Pablo Neruda murió en 1973. Tenía 69 años. 2000 es el título del segundo libro que se publica tras la muerte del poeta. A este le seguirían, por supuesto, decenas de poemarios, antologías, y todo tipo de ensayos. De hecho, en 1974, año de salida de 2000, contabilizamos hasta 6 libros diferentes, incluyendo la célebre autobiografía Confieso que he vivido. Y el poema que nos ocupa, “Celebración”, es otra manera de decir lo mismo. Neruda confiesa que ha vivido, confiesa que ha soñado…

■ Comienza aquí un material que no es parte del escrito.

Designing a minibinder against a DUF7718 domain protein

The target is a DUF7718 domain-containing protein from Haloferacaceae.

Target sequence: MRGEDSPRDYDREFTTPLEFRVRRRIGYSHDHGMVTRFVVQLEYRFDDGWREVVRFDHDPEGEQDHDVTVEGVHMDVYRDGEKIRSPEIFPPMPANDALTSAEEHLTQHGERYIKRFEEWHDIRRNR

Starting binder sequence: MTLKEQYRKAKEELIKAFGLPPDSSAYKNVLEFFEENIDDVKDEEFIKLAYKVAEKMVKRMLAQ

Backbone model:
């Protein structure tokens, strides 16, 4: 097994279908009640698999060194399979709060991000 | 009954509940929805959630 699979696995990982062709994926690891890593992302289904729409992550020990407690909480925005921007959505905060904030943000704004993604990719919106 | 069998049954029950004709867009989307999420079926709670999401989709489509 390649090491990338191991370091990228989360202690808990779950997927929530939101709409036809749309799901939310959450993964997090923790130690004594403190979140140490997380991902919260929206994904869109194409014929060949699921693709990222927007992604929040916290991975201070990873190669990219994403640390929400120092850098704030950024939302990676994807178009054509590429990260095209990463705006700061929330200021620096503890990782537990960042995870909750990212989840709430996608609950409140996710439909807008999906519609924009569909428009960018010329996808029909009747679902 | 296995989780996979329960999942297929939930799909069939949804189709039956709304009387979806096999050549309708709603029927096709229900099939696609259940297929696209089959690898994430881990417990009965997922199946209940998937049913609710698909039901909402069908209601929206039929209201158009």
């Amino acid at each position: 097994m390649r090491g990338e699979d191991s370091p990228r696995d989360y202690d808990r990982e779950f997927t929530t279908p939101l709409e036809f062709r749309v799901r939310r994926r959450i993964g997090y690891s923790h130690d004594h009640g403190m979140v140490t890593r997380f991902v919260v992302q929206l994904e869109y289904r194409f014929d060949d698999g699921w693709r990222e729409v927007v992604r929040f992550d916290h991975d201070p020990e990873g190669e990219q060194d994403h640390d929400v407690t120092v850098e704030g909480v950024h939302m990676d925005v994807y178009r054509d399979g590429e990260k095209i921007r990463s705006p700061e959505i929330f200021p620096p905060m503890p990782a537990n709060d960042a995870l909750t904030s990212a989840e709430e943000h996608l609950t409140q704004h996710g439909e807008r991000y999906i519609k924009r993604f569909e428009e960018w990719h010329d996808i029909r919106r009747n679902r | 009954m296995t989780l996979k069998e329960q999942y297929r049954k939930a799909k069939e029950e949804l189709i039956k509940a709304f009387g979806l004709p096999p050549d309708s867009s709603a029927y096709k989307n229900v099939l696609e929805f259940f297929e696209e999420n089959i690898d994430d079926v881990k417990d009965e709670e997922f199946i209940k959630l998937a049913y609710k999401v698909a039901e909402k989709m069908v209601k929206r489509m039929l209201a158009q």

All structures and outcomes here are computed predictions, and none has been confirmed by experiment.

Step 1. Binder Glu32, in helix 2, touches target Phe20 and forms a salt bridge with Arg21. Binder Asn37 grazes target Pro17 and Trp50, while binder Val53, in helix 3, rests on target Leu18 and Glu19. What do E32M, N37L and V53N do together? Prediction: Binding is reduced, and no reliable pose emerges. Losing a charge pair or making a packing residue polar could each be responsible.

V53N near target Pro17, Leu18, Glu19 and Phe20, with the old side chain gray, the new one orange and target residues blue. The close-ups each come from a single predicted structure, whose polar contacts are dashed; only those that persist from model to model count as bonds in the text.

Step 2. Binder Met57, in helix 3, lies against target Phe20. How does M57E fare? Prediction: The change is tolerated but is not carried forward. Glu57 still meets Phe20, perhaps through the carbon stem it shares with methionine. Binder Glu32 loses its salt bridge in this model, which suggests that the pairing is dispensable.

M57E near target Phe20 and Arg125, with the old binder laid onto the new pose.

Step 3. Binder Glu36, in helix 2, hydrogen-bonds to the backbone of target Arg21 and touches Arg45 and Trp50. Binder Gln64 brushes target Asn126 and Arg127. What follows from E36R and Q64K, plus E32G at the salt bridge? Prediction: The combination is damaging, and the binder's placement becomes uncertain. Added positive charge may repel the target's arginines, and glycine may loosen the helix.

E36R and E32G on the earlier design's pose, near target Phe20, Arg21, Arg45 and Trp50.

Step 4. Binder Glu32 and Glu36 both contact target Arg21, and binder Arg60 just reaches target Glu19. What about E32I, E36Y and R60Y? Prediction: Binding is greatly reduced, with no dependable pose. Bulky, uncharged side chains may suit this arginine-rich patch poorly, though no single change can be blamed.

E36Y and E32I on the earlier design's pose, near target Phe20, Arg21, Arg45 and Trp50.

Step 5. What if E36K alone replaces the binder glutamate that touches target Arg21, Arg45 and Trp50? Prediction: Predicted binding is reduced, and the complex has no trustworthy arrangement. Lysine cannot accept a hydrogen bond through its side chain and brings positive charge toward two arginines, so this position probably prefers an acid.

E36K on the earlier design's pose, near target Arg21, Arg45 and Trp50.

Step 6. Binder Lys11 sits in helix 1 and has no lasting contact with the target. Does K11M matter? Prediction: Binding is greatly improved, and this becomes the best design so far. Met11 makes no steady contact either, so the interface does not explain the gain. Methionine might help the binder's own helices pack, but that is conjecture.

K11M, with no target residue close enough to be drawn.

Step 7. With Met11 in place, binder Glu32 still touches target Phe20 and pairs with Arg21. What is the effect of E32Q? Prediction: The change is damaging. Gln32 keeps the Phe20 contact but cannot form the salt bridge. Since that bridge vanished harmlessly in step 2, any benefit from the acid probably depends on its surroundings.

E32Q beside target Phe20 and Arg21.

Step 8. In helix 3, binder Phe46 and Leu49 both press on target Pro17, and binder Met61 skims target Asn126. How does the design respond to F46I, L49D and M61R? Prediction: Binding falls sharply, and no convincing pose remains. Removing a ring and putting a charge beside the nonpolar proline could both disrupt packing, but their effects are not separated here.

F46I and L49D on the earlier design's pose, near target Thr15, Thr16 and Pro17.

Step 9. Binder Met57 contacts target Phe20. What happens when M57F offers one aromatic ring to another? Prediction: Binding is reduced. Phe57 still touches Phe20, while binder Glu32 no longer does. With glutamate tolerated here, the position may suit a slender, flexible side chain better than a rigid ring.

De sueños, tiempo, herencia y fraternidad trata este poema. ¿Qué quiere celebrar Neruda? El poeta chileno festeja que aun hay esperanza, que a pesar del paso del tiempo, a pesar de que el ayer ya no es hoy, el hoy es mañana. Soñamos con un mundo mejor. Otro mundo es posible… Y todo eso. A pesar de que este poema tiene varias décadas, su mensaje es de rabioso actualidad. Cualquiera lo podría leer en la plaza de su ciudad y a buen seguro que emocionaría a muchos oyentes.

El tiempo es uno de los temas más recurrentes en Neruda. “Celebración” vuelve a reflexionar sobre los segundos, los minutos y los años. No debe ser fácil (no lo es para nadie), comprobar el paso del tiempo. La vejez que se instala, la juventud que se va y la final que se acerca. Leyendo los versos de Neruda, no cabe duda de que todo ello ocupó un lugar preeminente en su galería de obsesiones. En la civilización occidental aun no hemos sido capaces de entender el tiempo de otra manera. Huimos y huimos, mirando de reojo el reloj. En este aspecto, la cultura oriental (tradicional) nos lleva siglos de ventaja…

Neruda trata en “Celebración” de vivir el futuro. Y lo hace poniéndose el traje de la utopía. Tal vez llegue ese momento en el que podamos sacar del baúl todas esas alegrías guardadas. En la cuarta estrofa, el poeta vuelve a definir el paso del tiempo, y más adelante, por fin, se concentra ese mañana que ha llegado. Como si de un amanecer para la humanidad se tratara, el poeta, con algunos versos geniales, nos sitúa en un futuro en el que la fraternidad sea posible. Un futuro en el que todos, mancos, mudos, agricultores y cosmonautas, puedan convivir en paz.

No cabe duda de que Neruda hacía referencias metafóricas a su tiempo presente, a la situación política y social de Chile y otros países de su entorno. Pero el trasfondo de “Celebración”, es la esperanza por el futuro. Al final, el poeta vuelve sobre sí mismo, y ofrece su herencia, que no es otra que sus versos, unos versos que, como en “Celebración”, latieron por un mundo mejor.